Escuché una voz que dijo aparecer para informarme lo que había pasado sin que yo fuese consciente de ello, la voz dijo que estoy embarazada. Usé de manera correcta mi instinto: sentarme sobre la mancha de semen el otro día, en la playa, fue un acto certero. Mi especie, entonces, prescinde de la cópula. Somos seres que habitan el planeta desde hace miles de años y la búsqueda de la supervivencia es una intención natural. Si no hay posibilidad de copular hallamos la fecundación. Así lo hice y no erré. Compruebo que mi nuevo sexo funciona. ¿Cómo nacerá algo de mí? Dar vida es un deseo que no se formuló bajo el influjo de mi pensamiento, sino ordenado por las pautas de mi especie.

Si estoy transformándome en un reptil, ¿mi descendencia será ovípara?

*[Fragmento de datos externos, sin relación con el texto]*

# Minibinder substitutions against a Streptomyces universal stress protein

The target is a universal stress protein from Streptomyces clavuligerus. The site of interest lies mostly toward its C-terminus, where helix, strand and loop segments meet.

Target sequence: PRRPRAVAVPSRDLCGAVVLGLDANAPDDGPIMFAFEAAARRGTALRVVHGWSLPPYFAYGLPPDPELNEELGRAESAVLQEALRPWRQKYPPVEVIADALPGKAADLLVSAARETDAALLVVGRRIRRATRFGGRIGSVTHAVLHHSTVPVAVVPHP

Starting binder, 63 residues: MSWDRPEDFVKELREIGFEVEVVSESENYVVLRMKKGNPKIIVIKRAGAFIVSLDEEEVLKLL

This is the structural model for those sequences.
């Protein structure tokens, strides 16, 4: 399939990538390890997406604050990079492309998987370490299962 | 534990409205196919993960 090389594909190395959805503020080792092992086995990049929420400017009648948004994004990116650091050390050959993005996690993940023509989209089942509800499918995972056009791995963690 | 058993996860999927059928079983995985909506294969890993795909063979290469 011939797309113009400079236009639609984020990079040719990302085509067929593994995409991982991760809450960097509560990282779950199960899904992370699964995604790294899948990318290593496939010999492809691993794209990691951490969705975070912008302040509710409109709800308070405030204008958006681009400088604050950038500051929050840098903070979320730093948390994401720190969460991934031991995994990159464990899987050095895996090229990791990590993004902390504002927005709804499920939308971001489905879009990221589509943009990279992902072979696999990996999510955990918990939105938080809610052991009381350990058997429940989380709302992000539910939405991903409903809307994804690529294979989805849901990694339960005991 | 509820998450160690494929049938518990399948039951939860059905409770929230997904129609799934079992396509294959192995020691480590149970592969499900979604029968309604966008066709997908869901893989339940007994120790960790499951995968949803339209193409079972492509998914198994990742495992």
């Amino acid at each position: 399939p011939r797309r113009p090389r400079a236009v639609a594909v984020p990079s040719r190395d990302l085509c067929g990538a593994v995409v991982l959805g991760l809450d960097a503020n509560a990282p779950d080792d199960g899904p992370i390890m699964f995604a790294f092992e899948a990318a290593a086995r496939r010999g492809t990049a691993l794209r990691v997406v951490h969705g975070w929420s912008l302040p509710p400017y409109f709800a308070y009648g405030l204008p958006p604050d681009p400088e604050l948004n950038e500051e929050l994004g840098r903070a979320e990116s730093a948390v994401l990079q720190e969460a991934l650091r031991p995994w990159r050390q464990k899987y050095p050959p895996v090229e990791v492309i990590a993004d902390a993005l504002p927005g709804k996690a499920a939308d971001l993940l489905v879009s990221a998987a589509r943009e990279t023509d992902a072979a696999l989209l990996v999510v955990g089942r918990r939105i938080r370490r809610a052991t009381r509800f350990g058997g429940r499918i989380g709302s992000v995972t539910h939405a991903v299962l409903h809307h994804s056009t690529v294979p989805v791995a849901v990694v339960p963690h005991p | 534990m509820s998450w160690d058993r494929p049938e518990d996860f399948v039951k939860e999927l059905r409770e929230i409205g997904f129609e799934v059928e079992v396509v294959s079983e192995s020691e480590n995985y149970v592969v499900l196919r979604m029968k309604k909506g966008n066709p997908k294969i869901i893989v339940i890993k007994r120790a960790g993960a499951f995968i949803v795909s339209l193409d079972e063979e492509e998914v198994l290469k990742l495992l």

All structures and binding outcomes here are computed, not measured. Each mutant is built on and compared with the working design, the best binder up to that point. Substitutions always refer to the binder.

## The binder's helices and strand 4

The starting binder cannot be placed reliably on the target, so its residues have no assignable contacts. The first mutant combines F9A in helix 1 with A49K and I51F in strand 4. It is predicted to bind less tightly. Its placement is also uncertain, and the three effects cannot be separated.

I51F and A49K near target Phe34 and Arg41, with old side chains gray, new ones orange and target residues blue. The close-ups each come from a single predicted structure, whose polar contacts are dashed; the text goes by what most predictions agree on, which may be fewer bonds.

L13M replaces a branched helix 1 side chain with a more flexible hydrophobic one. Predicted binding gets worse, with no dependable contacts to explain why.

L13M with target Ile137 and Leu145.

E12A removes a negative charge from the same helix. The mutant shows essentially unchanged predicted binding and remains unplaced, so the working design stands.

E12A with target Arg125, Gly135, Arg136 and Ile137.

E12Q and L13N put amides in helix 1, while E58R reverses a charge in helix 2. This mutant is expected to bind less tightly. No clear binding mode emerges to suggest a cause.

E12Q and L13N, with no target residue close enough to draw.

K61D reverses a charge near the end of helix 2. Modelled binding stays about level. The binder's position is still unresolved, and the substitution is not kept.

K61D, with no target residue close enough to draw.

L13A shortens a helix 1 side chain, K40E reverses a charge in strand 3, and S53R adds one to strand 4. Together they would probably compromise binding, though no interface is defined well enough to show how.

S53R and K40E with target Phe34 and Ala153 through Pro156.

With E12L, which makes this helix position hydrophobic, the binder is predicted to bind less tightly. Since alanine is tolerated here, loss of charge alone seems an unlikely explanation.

Hace unas horas mi compañero intentó disipar aquella laguna mental. Dijo que tras encontrarme en la playa hablé de mi viaje por tren y que, al llegar, estuve internada en un hospital pues en mi muñeca estaba la marca pegajosa de la cinta que había sujetado el catéter del suero común. No lo recuerdo.

X

ANIMALIDAD

Me miro en el espejo. Me detengo en mis pupilas, ahora son ovaladas y verticales; el iris se ha enrojecido, en el ojo derecho tengo una mancha amarilla que antes, en mi condición previa, era color café. Las orejas han disminuido de tamaño, por lo menos a tres cuartas partes. Miro más de cerca: no tengo lunares, desaparecieron bajo el velo verdoso de mi nueva piel.

Lisandro se ha comportado de manera agresiva hoy: me ronda y, al estar cerca, gruñe en señal de rechazo. No tiene dientes porque no los necesita, su lengua le basta. Mi compañero dice que Lisandro distingue mi reciente animalidad. He decidido ignorarlo.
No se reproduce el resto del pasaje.